アメダスでの降水量の観測には先ほどの(a)でも触れましたが、「転倒ます型雨量計」が用いられています。降水は受水器に入りますと、金網を置いた漏斗から濾水器を通って、一方の転倒ますに入り、降水量0.5mmに相当する水が溜まると「ししおどし」のように、重心が支点の反対方向に移動して、ますが転倒して排水します。このときにリードスイッチが作動してパルスを発生させ、この回数を計測することにより降水量が求められます。例えば、1時間に転倒ますが5回転倒しますと降水量は2.5mm/hとなるわけです。したがって、本文の内容は正しいということになります。

 

(c)

降水量の観測において、近くに建物や高い樹木などがあるような環境では、それらによる局地的な風の乱れによって雨滴や雪片の捕捉率が下がり、観測精度が低下してしまします。前出の「気象観測の手引き」p6では、雨量計を設置する際、「近くに建物がある場合は,建物による局地的な風の乱れの影響を防ぐため,その高さの少なくと も2倍以上,できれば4倍以上離れた位置に設置する。」としています。したがって、本文の内容は正しいということになります。

 

(d)

夏季にひょうが降り積もるケースが稀にあります。このような場合も「積雪」にあたるのでは?と思った方は多いのではないかと思います。
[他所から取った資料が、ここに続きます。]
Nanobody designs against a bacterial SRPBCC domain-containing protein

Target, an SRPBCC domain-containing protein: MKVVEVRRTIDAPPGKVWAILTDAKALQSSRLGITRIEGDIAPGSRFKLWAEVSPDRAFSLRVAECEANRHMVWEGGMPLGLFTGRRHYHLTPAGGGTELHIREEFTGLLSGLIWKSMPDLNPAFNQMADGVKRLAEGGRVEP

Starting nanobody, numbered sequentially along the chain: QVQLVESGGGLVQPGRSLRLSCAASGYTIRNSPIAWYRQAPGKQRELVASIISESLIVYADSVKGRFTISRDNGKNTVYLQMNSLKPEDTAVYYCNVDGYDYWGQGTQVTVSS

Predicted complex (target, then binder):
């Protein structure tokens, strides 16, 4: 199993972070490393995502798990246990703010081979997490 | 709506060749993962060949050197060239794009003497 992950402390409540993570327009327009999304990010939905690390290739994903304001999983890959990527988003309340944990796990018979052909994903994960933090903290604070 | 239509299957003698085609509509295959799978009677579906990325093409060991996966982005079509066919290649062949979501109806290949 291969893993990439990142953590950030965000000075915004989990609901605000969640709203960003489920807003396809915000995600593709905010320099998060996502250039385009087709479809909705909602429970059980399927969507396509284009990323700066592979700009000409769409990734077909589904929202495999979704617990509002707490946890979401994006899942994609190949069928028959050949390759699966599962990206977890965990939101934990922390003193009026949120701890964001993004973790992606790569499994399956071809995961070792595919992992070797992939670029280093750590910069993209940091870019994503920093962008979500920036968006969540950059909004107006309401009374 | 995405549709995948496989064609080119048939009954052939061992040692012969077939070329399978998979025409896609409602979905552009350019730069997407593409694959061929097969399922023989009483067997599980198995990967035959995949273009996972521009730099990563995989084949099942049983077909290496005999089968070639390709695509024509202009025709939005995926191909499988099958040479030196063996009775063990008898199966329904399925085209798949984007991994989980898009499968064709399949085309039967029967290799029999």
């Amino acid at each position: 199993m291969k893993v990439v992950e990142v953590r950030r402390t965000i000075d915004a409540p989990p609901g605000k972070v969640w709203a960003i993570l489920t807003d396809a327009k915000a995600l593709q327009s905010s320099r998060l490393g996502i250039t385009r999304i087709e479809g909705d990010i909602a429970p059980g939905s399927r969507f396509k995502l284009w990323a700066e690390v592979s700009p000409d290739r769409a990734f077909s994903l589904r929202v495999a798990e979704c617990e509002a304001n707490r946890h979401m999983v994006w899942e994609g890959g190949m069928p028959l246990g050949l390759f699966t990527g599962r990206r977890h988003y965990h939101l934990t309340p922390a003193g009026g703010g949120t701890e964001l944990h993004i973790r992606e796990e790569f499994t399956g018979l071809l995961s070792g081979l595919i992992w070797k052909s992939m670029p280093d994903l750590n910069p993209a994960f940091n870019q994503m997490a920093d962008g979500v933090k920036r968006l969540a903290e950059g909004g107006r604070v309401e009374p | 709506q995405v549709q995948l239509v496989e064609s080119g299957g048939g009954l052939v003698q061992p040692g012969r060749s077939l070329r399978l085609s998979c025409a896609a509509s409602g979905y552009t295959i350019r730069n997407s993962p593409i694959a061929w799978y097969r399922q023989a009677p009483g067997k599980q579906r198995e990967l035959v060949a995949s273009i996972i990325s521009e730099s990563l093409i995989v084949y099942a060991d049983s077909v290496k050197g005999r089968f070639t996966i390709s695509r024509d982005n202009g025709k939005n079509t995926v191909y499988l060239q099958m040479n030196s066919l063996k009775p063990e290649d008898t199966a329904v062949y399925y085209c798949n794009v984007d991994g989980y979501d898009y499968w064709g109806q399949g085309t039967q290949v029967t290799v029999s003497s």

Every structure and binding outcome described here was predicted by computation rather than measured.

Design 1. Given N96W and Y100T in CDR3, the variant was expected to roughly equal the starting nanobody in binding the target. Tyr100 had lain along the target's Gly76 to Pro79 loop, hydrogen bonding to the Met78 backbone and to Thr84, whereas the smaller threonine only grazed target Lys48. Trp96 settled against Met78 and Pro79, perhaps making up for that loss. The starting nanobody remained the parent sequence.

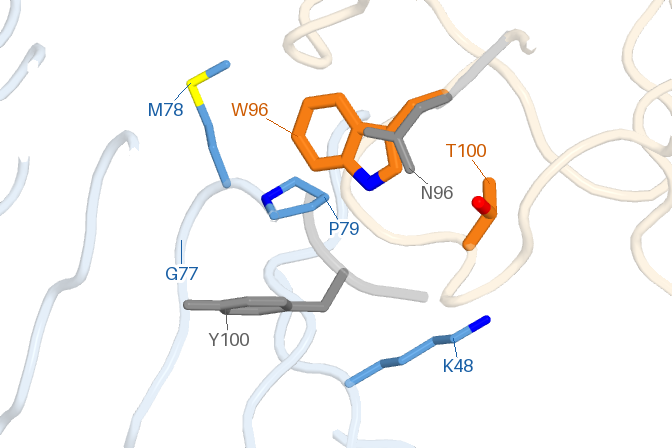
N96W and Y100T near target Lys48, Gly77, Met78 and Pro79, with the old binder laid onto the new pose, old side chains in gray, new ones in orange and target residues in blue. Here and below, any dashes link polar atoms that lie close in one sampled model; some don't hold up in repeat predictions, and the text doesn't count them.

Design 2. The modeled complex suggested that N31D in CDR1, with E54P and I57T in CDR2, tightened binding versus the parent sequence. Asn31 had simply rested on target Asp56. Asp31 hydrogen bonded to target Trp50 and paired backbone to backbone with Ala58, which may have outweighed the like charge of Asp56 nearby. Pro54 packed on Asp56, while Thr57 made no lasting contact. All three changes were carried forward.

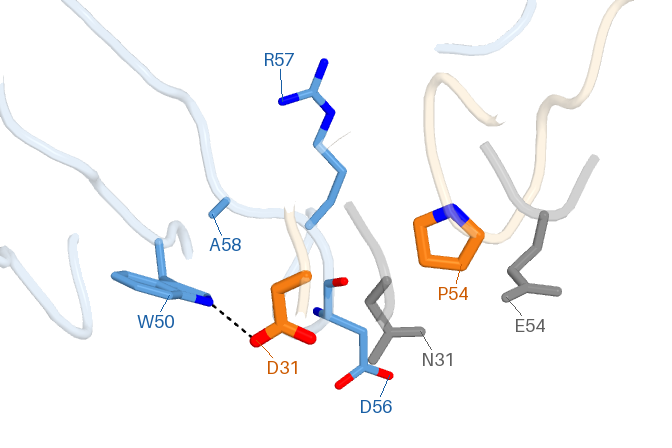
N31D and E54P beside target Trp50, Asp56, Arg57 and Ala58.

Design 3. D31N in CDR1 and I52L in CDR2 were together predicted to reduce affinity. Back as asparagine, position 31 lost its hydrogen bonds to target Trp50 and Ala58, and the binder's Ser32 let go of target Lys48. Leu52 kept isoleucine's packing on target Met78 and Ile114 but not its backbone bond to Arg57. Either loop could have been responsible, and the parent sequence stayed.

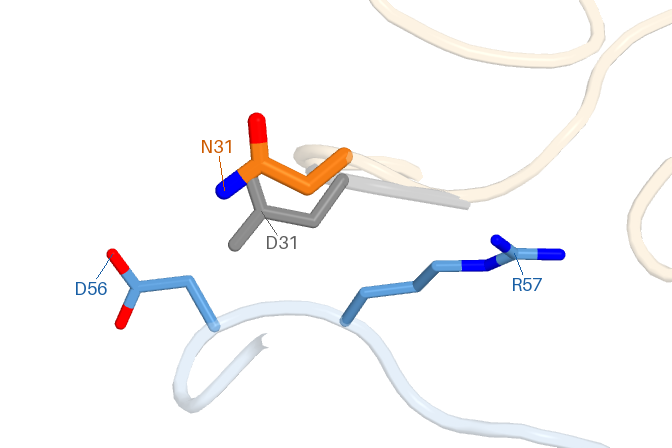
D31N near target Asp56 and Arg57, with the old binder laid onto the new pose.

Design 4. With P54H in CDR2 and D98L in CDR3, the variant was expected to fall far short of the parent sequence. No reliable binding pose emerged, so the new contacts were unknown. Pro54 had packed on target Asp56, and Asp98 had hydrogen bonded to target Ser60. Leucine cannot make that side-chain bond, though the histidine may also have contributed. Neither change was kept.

「気象観測の手引き」p4では積雪について、「雪などの固形降水物が自然に積もって地面を覆っている状態を積雪といい,その深さを 積雪深又は積雪の深さという。ただし,夏季のひょうや氷あられは積もっても積雪とはいわない。」と定義されており、夏季のひょうや氷あられは積もっても積雪としない、としています。したがって、本文の内容は誤りということになります。

 

よって正解は、(d)のみ誤りで④ということになります。